- [Task instructions] Below are entries; output exactly the lines from the one with "# Mutating a" to the one with "Here is the", both included, and nothing else.

(Items from a data source)

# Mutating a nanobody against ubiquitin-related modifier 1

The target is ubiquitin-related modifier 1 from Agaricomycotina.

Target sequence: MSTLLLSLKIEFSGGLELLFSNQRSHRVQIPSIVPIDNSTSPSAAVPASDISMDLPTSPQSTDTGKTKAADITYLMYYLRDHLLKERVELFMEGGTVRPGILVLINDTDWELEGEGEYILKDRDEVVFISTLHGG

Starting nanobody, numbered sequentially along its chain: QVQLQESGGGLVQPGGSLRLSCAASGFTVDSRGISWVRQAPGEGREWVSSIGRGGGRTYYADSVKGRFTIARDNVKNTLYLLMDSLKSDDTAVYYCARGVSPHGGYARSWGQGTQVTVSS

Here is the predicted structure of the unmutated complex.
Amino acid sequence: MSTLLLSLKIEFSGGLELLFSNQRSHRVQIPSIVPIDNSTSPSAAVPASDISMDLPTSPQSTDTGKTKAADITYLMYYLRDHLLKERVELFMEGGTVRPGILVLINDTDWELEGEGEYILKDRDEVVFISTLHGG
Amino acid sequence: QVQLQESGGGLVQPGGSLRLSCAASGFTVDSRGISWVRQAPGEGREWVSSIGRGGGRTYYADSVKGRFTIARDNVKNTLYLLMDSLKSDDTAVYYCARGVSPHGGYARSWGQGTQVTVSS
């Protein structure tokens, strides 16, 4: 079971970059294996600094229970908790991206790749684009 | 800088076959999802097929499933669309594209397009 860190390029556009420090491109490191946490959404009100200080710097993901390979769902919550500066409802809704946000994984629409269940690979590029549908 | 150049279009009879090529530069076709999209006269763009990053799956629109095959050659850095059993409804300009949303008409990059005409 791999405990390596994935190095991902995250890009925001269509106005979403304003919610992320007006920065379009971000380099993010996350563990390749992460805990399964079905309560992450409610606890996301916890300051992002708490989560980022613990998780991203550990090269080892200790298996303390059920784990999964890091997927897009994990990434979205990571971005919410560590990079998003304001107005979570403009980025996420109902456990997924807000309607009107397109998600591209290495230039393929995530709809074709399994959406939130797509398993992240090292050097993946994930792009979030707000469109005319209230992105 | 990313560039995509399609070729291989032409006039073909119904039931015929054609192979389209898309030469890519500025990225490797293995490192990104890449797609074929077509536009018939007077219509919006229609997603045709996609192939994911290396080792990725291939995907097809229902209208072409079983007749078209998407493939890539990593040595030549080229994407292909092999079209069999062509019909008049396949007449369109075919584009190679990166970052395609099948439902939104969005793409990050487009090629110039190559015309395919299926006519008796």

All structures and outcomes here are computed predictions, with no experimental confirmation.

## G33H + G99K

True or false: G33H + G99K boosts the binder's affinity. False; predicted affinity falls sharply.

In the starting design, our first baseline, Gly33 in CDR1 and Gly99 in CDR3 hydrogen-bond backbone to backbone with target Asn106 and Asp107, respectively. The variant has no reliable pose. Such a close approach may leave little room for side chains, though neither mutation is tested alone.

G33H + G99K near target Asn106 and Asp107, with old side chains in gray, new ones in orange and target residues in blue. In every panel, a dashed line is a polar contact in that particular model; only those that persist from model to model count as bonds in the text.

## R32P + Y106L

---

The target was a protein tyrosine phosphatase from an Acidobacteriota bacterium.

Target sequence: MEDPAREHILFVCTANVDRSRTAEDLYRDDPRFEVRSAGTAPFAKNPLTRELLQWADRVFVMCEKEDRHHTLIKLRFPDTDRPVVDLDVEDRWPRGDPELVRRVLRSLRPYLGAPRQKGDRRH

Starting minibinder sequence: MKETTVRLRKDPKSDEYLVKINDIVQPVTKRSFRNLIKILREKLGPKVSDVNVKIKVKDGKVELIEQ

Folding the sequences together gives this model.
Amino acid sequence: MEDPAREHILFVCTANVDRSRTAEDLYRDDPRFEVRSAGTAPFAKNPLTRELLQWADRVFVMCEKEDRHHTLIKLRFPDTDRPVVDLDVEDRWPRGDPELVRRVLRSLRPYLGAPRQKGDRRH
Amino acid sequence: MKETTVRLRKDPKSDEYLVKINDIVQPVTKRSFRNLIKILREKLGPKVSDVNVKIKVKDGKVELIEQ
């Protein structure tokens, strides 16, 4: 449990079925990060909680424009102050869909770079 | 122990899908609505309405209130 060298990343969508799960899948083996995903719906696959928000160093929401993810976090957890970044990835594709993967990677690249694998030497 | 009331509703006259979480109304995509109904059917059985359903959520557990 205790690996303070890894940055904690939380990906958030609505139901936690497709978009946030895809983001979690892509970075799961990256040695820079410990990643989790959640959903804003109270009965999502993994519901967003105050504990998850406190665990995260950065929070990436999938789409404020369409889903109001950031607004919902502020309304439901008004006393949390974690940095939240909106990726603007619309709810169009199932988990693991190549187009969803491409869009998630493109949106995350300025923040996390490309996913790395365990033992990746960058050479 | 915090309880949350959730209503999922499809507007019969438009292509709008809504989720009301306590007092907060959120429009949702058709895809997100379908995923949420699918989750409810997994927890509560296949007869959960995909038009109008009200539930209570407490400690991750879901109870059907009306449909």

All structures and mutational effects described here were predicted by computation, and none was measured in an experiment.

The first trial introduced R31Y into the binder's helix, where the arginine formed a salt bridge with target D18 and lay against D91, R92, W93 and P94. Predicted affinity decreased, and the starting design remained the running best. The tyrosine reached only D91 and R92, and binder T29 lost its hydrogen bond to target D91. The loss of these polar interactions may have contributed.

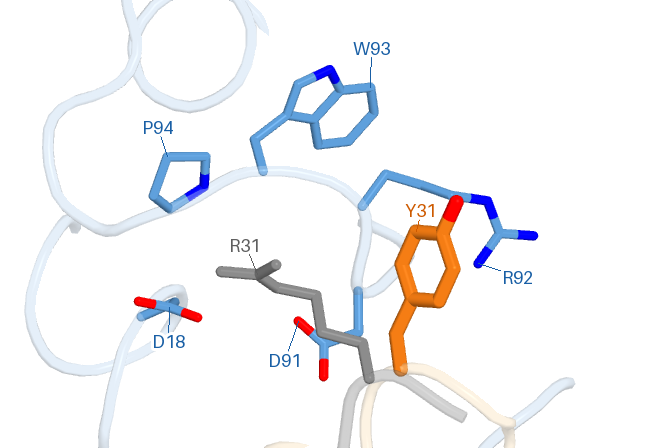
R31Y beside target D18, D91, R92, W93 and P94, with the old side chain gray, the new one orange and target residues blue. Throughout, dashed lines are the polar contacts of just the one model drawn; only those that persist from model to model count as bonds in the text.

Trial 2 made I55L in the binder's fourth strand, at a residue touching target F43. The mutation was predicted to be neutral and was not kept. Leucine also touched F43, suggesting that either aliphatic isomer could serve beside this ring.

- [Problem solution]
# Mutating a nanobody against ubiquitin-related modifier 1

The target is ubiquitin-related modifier 1 from Agaricomycotina.

Target sequence: MSTLLLSLKIEFSGGLELLFSNQRSHRVQIPSIVPIDNSTSPSAAVPASDISMDLPTSPQSTDTGKTKAADITYLMYYLRDHLLKERVELFMEGGTVRPGILVLINDTDWELEGEGEYILKDRDEVVFISTLHGG

Starting nanobody, numbered sequentially along its chain: QVQLQESGGGLVQPGGSLRLSCAASGFTVDSRGISWVRQAPGEGREWVSSIGRGGGRTYYADSVKGRFTIARDNVKNTLYLLMDSLKSDDTAVYYCARGVSPHGGYARSWGQGTQVTVSS

Here is the predicted structure of the unmutated complex.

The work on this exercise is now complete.